While research is ongoing to create 'explainable ML' algorithms, their assistance in decision-making may be more limited, as it may be unknown which factors and relationships are most important for the client. Furthermore, there is the phenomenon known as data drift, whereby changing trends in reality are not represented by the model, which may not have been exposed to these trends at the time of training, resulting in vastly reduced accuracy over time. These behaviours are especially common in datasets based on human behaviour, such as retail spending. Consequently, ML models require frequent retraining with new data, which comes with the challenges previously described.
ML and
AI systems also come with ethical and environmental concerns due to their data and resource requirements and reliance. Bias inherent in datasets have been known to be learned and reiterated by ML model outputs, potentially resulting in decisions that further exacerbate these biases – for instance,
crime prediction models
resulting in a higher police presence and arrest rates in certain areas. Due to the enormous amounts of data and processing power used by these systems, a significant and growing percentage of energy is directed towards powering data centres that support these models –
in 2022, Google reported approximately 15% of its total energy use was for training ML models.

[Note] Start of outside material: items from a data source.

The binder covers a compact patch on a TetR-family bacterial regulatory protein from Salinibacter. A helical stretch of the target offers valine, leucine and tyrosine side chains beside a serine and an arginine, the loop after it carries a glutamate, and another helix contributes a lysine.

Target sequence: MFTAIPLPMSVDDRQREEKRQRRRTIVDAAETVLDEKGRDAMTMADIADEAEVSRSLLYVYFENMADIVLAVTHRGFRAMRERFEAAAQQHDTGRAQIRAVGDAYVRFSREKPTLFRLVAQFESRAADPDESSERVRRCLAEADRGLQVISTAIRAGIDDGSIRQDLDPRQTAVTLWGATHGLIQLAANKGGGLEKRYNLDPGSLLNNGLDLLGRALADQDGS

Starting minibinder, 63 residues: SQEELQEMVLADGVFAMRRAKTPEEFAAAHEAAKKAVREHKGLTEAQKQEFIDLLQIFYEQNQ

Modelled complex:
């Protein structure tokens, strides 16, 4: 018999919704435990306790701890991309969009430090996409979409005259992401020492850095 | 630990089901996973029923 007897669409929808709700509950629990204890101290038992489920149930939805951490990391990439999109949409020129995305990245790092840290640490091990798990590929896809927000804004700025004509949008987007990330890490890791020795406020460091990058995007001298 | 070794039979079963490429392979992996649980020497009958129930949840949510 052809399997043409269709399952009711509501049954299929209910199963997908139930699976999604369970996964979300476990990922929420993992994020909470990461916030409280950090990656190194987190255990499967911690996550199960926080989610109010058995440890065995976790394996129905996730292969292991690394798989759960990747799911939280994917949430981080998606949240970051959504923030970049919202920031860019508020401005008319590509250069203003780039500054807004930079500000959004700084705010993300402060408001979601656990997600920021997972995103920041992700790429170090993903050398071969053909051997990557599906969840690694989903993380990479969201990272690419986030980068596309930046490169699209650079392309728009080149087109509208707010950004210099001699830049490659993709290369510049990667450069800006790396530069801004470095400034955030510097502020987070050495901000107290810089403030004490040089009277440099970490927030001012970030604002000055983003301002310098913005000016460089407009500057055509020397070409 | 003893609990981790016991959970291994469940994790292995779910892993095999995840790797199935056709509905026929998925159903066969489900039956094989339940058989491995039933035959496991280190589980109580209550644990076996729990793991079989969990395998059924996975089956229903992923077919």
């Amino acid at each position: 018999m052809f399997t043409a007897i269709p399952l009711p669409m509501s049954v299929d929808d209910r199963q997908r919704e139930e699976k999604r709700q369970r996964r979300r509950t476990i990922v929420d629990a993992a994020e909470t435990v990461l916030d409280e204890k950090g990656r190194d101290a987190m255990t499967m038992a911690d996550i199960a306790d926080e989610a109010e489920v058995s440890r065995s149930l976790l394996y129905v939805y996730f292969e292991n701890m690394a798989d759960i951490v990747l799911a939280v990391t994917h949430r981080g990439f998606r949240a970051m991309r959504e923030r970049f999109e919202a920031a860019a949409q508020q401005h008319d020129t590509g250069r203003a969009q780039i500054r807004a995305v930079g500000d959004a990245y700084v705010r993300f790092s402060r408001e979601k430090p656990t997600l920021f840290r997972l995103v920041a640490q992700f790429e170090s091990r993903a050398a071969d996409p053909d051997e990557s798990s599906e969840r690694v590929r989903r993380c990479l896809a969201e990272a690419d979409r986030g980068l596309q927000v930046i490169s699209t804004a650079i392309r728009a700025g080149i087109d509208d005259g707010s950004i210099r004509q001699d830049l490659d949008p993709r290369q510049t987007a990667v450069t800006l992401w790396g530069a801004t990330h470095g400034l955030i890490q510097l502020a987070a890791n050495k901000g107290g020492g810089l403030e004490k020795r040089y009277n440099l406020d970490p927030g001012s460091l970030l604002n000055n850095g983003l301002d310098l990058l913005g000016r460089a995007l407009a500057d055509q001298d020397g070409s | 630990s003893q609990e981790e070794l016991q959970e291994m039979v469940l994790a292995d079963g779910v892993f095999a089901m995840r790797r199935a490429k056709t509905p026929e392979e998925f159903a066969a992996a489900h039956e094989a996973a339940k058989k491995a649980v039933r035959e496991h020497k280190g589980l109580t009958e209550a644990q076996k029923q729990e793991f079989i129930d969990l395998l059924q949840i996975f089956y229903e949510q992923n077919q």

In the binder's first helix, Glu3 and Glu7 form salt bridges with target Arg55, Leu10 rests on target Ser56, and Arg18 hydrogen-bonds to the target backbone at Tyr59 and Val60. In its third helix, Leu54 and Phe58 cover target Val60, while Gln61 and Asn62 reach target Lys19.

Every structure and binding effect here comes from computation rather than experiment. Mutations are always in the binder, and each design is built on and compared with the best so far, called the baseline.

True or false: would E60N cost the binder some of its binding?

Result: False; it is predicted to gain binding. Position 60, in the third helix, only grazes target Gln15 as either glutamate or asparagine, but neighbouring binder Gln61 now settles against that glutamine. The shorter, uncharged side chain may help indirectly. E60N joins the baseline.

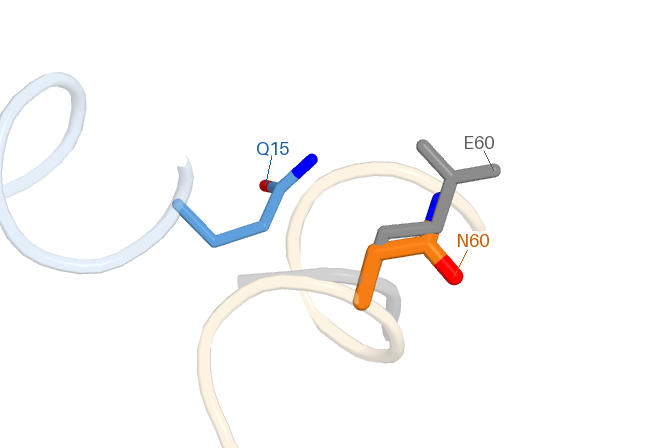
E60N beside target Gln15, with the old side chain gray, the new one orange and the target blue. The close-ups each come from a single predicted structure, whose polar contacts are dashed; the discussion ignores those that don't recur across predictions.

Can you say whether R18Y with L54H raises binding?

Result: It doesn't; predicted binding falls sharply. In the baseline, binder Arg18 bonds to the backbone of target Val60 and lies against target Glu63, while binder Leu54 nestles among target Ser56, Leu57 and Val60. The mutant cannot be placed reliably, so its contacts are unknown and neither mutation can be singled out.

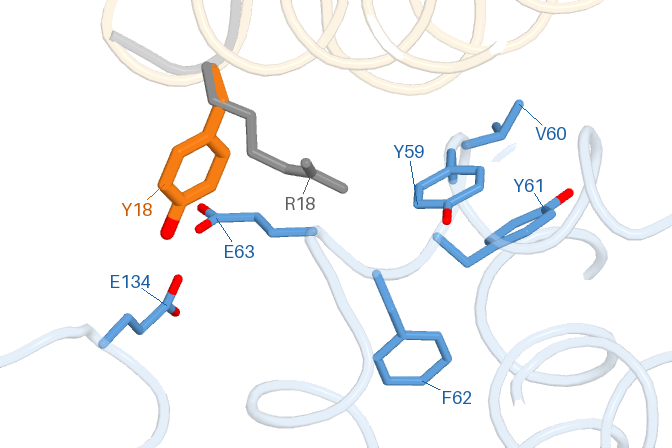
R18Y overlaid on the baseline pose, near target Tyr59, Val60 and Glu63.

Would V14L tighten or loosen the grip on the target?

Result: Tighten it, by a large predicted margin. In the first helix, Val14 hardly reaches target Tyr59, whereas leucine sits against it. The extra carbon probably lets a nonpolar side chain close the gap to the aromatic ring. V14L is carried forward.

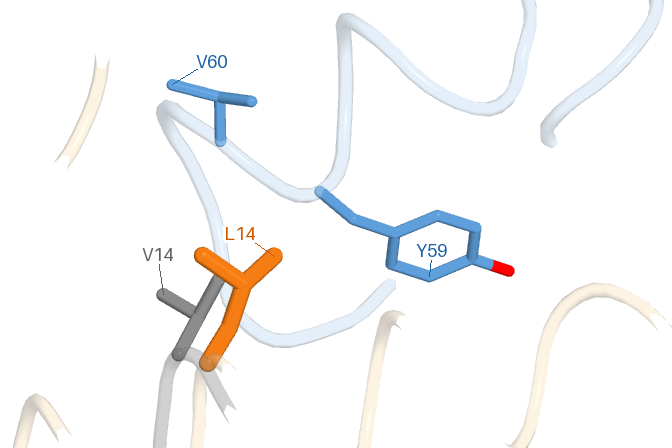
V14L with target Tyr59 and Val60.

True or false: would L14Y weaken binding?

Consultancy at GMAP operates with a white-box approach – we make our data sourcing, processing, and modelling predictions clear to our clients through frequent touchpoints with our expert location planners. This transparency maximizes trust-building and improves conflict resolution both within and outside the team, resulting in more satisfactory project outcomes. Discussion plays a major role in our iterative process, from deciding on features to use in models, to explaining the reasons for our modelling results for actual decision-making.
At GMAP, we combine providing training and guidance for using our software and interrogating our modelling results, while keeping them sufficiently simple and explainable for clients to utilize independently. Our experience following this approach maximizes client satisfaction, evident in our strong client retention rates and numerous partnerships spanning decades. In contrast, AI systems are black boxes, sacrificing transparency, explainability, and accountability for moderate improvements in performance. In cases where an ML-generated output produces poor results, this can result in degraded trust.
Despite their differences, AI and ML have solid potential to complement our location planning consultancy in ways that add value to our clients, particularly in projects using very large
geodemographic datasets
or
DVLA data. With the growth of open-source ML and AI solutions such as scikit-Learn and TensorFlow, we view tasks where maximizing accuracy is critical over explainability as having the greatest potential for integration. Furthermore, as
explainable AI
modelling strategies are further researched and developed, these could be effectively incorporated into our
Ideal Network Plans (INPs) for more powerful insights, particularly as our location planning data assets continue to grow.